Output the full listing below exactly, without the pictures.

#### EXTRACTED RECORDS:
****************
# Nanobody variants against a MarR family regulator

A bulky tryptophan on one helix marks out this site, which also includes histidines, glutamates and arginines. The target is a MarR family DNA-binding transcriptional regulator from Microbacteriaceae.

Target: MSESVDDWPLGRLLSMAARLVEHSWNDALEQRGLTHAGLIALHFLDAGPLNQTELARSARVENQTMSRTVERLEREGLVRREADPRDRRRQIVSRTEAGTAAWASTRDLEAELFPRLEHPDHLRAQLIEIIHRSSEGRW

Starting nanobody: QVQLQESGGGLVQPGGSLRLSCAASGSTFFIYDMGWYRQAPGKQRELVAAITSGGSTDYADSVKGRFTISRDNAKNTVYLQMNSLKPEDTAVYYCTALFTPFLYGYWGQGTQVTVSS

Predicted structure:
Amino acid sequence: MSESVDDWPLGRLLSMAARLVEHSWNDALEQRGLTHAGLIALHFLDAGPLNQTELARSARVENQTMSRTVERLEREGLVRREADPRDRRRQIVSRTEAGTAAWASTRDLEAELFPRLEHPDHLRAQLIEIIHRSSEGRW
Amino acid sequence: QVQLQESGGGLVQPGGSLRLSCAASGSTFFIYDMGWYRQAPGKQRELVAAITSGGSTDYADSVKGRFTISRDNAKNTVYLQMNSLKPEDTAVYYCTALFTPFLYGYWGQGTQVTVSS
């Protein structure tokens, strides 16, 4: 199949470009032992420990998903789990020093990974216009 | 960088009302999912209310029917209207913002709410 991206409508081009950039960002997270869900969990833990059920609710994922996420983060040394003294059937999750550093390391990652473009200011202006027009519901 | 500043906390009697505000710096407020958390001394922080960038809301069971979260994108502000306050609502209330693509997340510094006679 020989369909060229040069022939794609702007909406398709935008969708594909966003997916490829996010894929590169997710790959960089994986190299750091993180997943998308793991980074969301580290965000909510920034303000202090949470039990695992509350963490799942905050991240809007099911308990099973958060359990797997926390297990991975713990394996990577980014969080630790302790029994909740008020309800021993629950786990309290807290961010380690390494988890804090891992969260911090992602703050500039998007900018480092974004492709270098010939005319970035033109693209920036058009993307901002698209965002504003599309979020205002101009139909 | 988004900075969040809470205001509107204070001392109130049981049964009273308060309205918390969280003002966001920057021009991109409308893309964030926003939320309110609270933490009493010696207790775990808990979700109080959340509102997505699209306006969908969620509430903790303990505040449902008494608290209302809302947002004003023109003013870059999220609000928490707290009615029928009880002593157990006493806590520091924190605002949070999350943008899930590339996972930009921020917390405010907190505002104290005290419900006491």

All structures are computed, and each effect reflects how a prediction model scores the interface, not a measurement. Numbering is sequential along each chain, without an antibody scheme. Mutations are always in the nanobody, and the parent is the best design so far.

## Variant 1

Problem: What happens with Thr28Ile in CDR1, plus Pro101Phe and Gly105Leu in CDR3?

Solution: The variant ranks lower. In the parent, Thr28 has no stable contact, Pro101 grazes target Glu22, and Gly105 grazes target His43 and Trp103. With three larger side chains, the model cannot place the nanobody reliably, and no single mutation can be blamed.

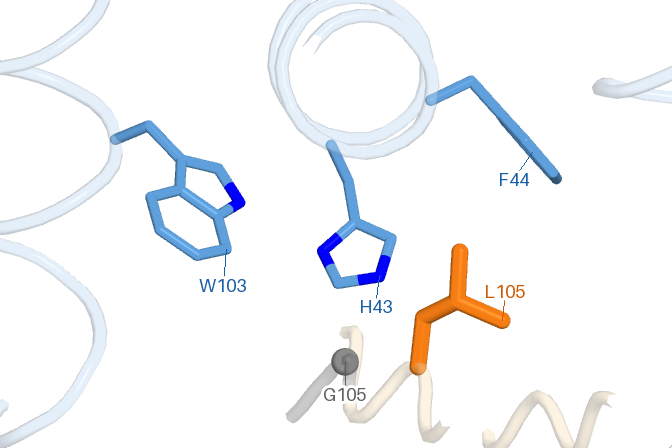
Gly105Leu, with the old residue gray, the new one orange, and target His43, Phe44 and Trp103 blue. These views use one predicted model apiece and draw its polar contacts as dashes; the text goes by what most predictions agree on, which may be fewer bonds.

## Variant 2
****************
#### OUTPUT OF THE TASK:
# Nanobody variants against a MarR family regulator

A bulky tryptophan on one helix marks out this site, which also includes histidines, glutamates and arginines. The target is a MarR family DNA-binding transcriptional regulator from Microbacteriaceae.

Target: MSESVDDWPLGRLLSMAARLVEHSWNDALEQRGLTHAGLIALHFLDAGPLNQTELARSARVENQTMSRTVERLEREGLVRREADPRDRRRQIVSRTEAGTAAWASTRDLEAELFPRLEHPDHLRAQLIEIIHRSSEGRW

Starting nanobody: QVQLQESGGGLVQPGGSLRLSCAASGSTFFIYDMGWYRQAPGKQRELVAAITSGGSTDYADSVKGRFTISRDNAKNTVYLQMNSLKPEDTAVYYCTALFTPFLYGYWGQGTQVTVSS

Predicted structure:
Amino acid sequence: MSESVDDWPLGRLLSMAARLVEHSWNDALEQRGLTHAGLIALHFLDAGPLNQTELARSARVENQTMSRTVERLEREGLVRREADPRDRRRQIVSRTEAGTAAWASTRDLEAELFPRLEHPDHLRAQLIEIIHRSSEGRW
Amino acid sequence: QVQLQESGGGLVQPGGSLRLSCAASGSTFFIYDMGWYRQAPGKQRELVAAITSGGSTDYADSVKGRFTISRDNAKNTVYLQMNSLKPEDTAVYYCTALFTPFLYGYWGQGTQVTVSS
């Protein structure tokens, strides 16, 4: 199949470009032992420990998903789990020093990974216009 | 960088009302999912209310029917209207913002709410 991206409508081009950039960002997270869900969990833990059920609710994922996420983060040394003294059937999750550093390391990652473009200011202006027009519901 | 500043906390009697505000710096407020958390001394922080960038809301069971979260994108502000306050609502209330693509997340510094006679 020989369909060229040069022939794609702007909406398709935008969708594909966003997916490829996010894929590169997710790959960089994986190299750091993180997943998308793991980074969301580290965000909510920034303000202090949470039990695992509350963490799942905050991240809007099911308990099973958060359990797997926390297990991975713990394996990577980014969080630790302790029994909740008020309800021993629950786990309290807290961010380690390494988890804090891992969260911090992602703050500039998007900018480092974004492709270098010939005319970035033109693209920036058009993307901002698209965002504003599309979020205002101009139909 | 988004900075969040809470205001509107204070001392109130049981049964009273308060309205918390969280003002966001920057021009991109409308893309964030926003939320309110609270933490009493010696207790775990808990979700109080959340509102997505699209306006969908969620509430903790303990505040449902008494608290209302809302947002004003023109003013870059999220609000928490707290009615029928009880002593157990006493806590520091924190605002949070999350943008899930590339996972930009921020917390405010907190505002104290005290419900006491």

All structures are computed, and each effect reflects how a prediction model scores the interface, not a measurement. Numbering is sequential along each chain, without an antibody scheme. Mutations are always in the nanobody, and the parent is the best design so far.

## Variant 1

Problem: What happens with Thr28Ile in CDR1, plus Pro101Phe and Gly105Leu in CDR3?

Solution: The variant ranks lower. In the parent, Thr28 has no stable contact, Pro101 grazes target Glu22, and Gly105 grazes target His43 and Trp103. With three larger side chains, the model cannot place the nanobody reliably, and no single mutation can be blamed.

Gly105Leu, with the old residue gray, the new one orange, and target His43, Phe44 and Trp103 blue. These views use one predicted model apiece and draw its polar contacts as dashes; the text goes by what most predictions agree on, which may be fewer bonds.

## Variant 2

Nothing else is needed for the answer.